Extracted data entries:
BEGIN

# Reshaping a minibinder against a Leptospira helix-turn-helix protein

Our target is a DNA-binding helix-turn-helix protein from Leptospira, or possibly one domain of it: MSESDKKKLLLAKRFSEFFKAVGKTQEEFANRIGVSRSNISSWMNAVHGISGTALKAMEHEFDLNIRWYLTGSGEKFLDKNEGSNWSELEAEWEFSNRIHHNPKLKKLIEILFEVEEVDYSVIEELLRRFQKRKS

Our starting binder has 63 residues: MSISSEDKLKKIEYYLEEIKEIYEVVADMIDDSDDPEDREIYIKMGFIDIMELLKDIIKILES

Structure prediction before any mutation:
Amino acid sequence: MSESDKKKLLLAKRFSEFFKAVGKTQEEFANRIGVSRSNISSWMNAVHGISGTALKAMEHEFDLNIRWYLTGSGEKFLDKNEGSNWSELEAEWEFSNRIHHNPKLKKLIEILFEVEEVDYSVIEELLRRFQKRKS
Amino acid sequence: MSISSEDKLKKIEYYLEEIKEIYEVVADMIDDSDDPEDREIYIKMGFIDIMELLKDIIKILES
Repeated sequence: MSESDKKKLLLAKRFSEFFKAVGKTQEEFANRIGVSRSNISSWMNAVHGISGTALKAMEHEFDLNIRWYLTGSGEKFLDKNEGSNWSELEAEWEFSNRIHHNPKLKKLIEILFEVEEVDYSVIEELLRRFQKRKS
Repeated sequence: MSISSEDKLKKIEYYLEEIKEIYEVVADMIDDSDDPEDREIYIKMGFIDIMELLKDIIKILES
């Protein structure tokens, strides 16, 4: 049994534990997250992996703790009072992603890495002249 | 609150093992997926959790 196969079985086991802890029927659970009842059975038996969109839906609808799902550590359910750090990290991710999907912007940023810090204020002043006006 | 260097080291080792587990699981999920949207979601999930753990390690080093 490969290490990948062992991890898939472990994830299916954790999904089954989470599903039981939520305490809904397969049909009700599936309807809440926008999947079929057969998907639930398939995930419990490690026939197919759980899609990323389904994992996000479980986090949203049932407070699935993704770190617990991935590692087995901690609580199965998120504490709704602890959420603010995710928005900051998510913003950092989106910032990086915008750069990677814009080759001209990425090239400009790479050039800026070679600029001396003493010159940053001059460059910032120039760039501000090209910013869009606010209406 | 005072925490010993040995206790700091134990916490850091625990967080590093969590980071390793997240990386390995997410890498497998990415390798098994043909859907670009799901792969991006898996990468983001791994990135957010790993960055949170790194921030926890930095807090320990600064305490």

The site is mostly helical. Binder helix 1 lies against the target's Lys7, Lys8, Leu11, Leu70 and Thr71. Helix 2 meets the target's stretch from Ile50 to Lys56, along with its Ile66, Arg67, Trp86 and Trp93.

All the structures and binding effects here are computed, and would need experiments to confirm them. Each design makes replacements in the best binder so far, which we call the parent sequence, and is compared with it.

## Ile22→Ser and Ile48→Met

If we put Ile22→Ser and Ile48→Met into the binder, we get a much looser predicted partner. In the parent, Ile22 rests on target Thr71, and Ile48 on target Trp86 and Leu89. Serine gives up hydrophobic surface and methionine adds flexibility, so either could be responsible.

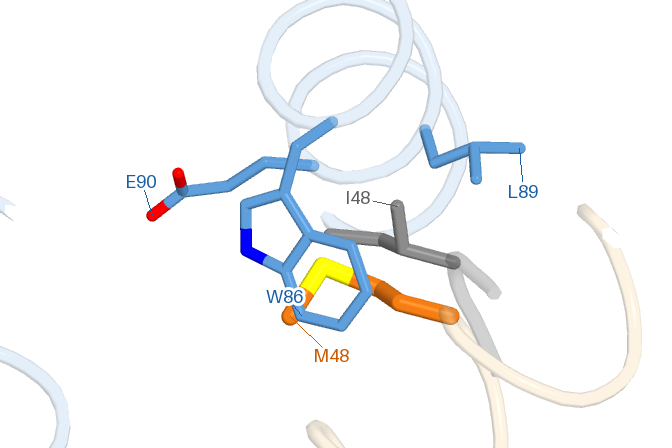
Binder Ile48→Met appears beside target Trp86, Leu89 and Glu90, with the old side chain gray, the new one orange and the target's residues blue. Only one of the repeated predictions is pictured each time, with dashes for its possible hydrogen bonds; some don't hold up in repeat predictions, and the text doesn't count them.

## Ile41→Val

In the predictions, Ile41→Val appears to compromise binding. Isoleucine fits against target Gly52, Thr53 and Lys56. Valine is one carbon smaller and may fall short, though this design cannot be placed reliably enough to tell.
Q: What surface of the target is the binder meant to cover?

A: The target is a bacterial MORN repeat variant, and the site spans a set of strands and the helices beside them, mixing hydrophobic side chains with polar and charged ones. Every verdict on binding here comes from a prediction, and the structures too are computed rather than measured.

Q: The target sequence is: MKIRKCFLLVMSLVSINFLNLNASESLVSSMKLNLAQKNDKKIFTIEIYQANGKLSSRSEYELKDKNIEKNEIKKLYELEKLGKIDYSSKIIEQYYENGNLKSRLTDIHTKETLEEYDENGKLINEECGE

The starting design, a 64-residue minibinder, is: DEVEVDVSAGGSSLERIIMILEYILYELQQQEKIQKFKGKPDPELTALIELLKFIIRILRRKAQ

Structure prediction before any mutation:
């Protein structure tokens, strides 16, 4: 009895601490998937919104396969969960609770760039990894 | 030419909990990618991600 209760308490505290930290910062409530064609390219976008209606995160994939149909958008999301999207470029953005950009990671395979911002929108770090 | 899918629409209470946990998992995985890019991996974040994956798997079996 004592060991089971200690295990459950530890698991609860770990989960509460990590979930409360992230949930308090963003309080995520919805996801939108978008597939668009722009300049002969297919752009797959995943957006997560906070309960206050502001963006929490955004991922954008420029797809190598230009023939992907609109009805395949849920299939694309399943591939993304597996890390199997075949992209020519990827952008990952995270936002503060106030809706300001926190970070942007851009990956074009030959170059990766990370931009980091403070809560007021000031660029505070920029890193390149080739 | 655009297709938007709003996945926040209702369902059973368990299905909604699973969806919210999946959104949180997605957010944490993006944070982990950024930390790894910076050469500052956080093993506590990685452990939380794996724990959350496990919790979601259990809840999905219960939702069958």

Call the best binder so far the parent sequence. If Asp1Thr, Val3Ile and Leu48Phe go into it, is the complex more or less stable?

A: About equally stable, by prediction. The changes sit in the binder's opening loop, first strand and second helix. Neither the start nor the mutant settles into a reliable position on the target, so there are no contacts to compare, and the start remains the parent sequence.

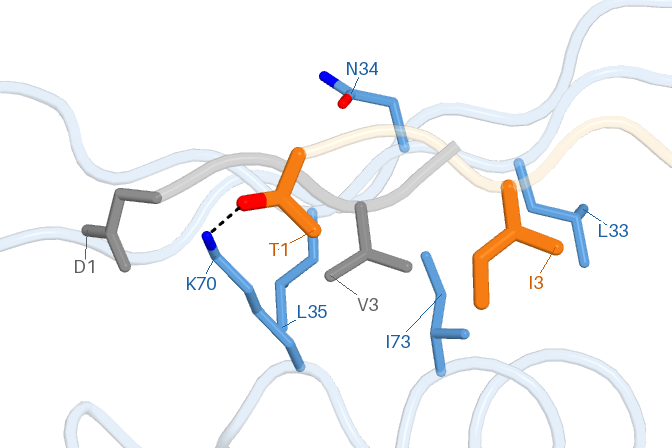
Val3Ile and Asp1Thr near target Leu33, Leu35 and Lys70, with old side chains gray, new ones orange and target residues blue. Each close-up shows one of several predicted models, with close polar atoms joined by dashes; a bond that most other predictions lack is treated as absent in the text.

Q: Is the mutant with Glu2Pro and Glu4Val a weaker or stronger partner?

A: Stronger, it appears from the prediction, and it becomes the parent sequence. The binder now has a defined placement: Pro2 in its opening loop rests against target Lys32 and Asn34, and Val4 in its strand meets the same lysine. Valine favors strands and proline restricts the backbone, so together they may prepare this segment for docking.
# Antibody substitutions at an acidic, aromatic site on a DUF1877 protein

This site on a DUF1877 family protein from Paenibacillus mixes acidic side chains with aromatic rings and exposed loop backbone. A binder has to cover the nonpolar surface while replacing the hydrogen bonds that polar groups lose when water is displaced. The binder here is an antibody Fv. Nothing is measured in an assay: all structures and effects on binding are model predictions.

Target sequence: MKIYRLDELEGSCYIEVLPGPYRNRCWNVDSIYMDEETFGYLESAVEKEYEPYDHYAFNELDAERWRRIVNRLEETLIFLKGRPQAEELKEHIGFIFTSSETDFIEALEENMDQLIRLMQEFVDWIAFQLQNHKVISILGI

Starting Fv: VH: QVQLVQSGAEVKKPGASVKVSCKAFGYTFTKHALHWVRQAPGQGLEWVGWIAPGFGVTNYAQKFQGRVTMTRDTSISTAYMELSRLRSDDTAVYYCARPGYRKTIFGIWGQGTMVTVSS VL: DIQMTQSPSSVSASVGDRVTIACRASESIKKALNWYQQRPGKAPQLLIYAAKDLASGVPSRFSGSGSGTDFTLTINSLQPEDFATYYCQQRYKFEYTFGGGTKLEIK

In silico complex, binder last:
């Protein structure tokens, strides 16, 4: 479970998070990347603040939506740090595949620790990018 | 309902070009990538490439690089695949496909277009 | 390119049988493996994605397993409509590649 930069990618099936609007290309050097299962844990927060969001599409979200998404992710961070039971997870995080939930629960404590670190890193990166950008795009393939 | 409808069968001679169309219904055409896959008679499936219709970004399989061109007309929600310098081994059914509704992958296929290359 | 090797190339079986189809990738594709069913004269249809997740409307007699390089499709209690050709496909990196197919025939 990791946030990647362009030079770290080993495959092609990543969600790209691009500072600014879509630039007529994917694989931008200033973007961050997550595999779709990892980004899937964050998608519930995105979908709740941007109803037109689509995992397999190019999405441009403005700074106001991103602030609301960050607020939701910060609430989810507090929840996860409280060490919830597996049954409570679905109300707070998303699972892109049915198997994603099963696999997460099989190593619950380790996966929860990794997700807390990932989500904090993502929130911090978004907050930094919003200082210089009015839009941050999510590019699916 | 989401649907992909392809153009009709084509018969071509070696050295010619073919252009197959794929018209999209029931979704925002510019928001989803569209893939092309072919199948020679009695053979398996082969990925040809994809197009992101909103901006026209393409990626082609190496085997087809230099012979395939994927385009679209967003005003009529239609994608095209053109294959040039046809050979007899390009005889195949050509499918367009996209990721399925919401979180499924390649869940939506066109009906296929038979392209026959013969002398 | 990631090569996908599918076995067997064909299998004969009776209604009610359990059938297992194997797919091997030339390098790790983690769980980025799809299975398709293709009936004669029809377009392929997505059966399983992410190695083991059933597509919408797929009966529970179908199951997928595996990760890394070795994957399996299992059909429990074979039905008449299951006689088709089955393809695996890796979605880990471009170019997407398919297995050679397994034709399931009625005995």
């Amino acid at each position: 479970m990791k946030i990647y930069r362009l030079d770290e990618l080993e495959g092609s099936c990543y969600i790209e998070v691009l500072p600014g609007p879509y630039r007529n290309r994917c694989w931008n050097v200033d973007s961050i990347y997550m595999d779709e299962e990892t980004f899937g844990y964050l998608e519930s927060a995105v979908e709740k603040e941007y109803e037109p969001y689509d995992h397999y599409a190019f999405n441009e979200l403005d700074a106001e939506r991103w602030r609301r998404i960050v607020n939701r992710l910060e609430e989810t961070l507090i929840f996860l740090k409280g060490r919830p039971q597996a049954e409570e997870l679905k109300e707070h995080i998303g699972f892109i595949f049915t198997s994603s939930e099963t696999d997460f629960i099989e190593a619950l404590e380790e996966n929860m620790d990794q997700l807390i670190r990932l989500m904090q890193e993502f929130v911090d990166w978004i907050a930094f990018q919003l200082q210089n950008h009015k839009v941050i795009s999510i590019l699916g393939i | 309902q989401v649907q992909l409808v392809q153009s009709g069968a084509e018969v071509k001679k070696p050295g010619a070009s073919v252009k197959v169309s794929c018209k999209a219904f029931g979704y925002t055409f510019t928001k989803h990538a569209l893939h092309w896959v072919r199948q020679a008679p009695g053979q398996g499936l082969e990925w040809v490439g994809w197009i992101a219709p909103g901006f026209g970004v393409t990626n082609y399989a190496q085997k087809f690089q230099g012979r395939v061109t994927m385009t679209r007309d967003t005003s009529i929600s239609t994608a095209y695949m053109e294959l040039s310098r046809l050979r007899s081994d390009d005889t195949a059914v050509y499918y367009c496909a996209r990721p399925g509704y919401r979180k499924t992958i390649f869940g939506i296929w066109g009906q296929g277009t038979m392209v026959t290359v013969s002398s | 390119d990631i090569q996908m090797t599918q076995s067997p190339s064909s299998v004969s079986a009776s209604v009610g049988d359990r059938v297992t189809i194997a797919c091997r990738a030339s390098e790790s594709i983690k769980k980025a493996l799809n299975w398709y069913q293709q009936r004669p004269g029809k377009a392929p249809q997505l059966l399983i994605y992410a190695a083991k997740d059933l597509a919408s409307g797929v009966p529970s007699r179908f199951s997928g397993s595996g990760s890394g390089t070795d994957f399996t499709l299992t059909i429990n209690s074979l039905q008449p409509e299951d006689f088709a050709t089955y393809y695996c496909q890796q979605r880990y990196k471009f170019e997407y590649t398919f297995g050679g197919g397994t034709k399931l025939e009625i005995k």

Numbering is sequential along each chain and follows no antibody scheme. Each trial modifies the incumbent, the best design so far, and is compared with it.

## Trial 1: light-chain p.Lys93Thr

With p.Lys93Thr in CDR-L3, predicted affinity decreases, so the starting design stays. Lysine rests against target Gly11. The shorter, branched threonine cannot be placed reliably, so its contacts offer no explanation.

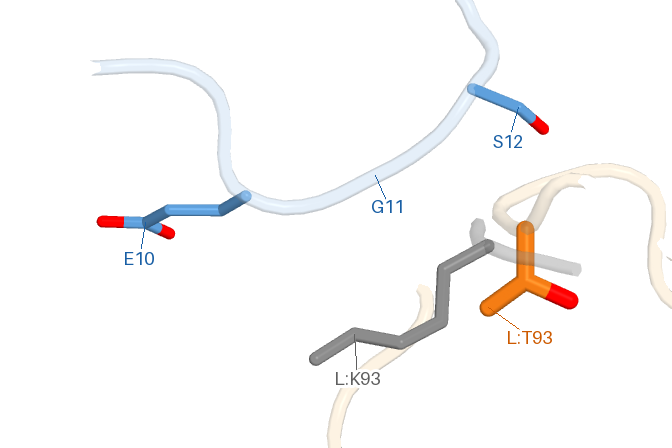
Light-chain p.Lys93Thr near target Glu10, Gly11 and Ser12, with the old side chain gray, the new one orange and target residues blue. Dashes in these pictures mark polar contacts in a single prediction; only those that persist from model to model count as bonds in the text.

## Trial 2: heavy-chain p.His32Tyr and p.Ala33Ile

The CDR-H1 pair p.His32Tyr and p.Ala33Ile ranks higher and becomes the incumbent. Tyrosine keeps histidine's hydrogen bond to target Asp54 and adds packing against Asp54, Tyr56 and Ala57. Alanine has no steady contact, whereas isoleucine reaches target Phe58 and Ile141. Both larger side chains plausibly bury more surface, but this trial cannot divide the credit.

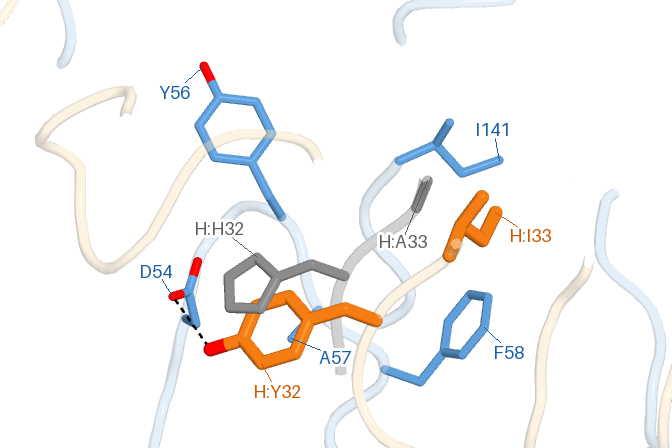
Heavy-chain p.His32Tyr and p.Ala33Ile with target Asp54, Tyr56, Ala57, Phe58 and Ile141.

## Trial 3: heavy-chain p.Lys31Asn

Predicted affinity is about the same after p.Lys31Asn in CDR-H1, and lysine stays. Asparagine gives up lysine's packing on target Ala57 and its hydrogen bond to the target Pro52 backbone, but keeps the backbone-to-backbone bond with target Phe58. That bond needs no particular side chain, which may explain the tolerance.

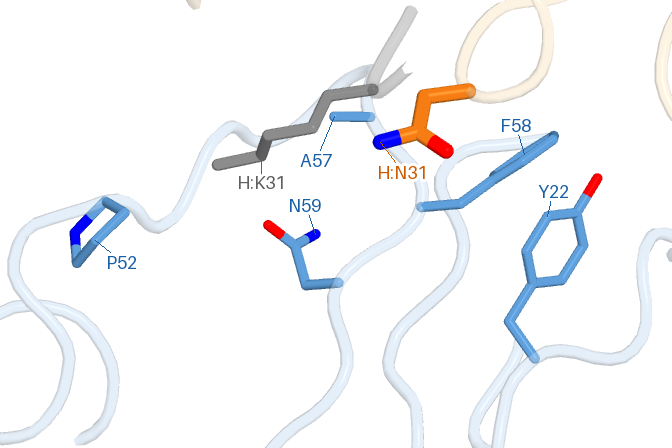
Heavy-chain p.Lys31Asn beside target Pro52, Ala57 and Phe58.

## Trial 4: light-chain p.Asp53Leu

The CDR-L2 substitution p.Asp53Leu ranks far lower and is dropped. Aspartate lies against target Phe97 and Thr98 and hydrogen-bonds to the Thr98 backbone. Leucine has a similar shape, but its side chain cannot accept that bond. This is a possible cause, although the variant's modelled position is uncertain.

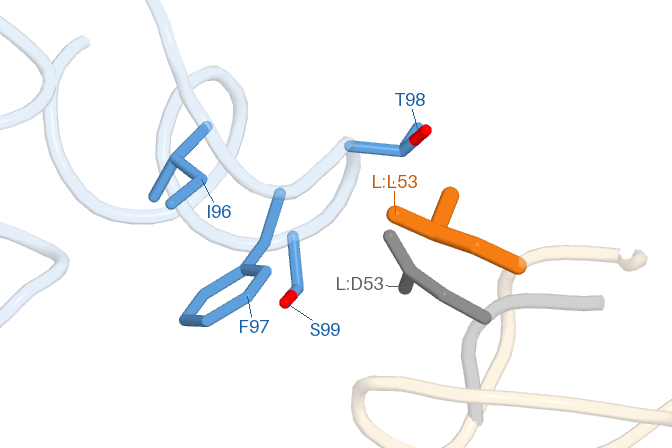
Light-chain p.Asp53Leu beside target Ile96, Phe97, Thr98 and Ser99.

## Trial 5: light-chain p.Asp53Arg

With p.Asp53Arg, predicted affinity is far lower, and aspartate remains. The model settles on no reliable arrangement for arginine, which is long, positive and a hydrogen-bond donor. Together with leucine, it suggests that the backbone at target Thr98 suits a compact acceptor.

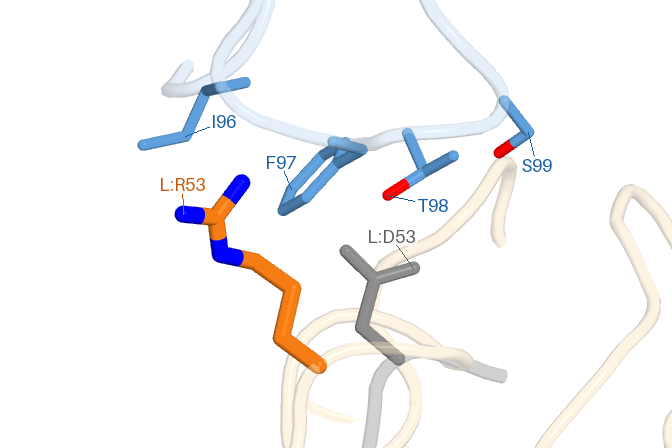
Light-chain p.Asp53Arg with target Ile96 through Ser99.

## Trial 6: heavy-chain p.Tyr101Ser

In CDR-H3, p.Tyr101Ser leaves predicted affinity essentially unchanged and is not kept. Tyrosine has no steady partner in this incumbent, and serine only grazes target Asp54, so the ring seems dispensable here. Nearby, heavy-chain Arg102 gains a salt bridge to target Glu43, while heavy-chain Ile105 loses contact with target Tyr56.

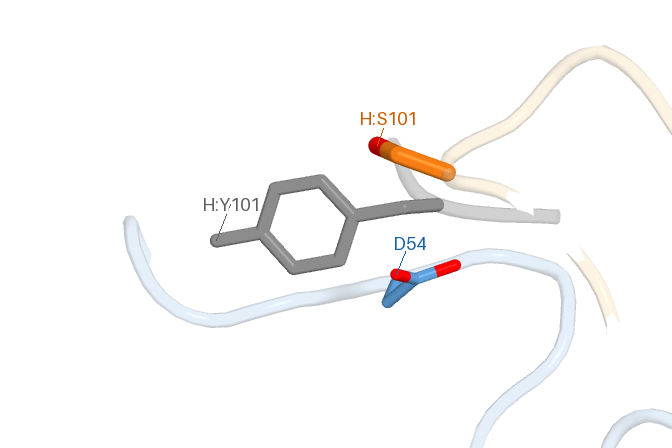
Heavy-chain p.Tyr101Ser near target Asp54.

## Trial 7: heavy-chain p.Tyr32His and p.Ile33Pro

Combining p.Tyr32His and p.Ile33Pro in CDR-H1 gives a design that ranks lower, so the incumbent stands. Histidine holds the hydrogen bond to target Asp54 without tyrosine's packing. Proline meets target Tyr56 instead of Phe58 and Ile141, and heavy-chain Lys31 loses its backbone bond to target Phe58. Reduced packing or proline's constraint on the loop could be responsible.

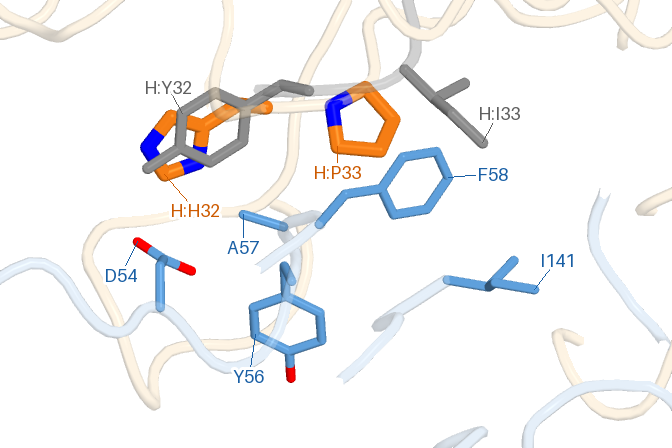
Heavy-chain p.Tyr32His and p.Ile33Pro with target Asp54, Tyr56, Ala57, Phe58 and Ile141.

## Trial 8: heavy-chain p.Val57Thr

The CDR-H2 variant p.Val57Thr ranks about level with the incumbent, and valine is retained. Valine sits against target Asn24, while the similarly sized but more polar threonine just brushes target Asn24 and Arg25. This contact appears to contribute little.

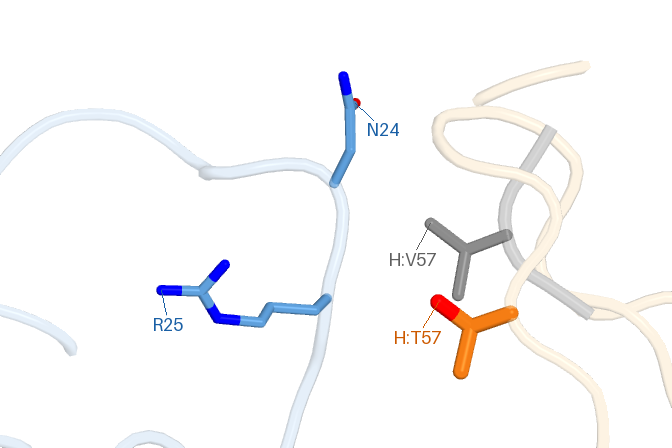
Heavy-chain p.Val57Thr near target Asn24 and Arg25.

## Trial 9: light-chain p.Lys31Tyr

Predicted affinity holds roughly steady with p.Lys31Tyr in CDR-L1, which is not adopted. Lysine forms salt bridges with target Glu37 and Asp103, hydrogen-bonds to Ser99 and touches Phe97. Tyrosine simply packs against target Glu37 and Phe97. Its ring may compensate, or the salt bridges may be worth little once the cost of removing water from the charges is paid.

END

= WHAT YOU NEED TO DO =
With the line holding "In the predictions, Ile41→Val" as the first and the line holding "A: The target" as the last, set down that range of the entries above exactly, and nothing else.

= OUTPUT BELOW =
In the predictions, Ile41→Val appears to compromise binding. Isoleucine fits against target Gly52, Thr53 and Lys56. Valine is one carbon smaller and may fall short, though this design cannot be placed reliably enough to tell.
Q: What surface of the target is the binder meant to cover?

A: The target is a bacterial MORN repeat variant, and the site spans a set of strands and the helices beside them, mixing hydrophobic side chains with polar and charged ones. Every verdict on binding here comes from a prediction, and the structures too are computed rather than measured.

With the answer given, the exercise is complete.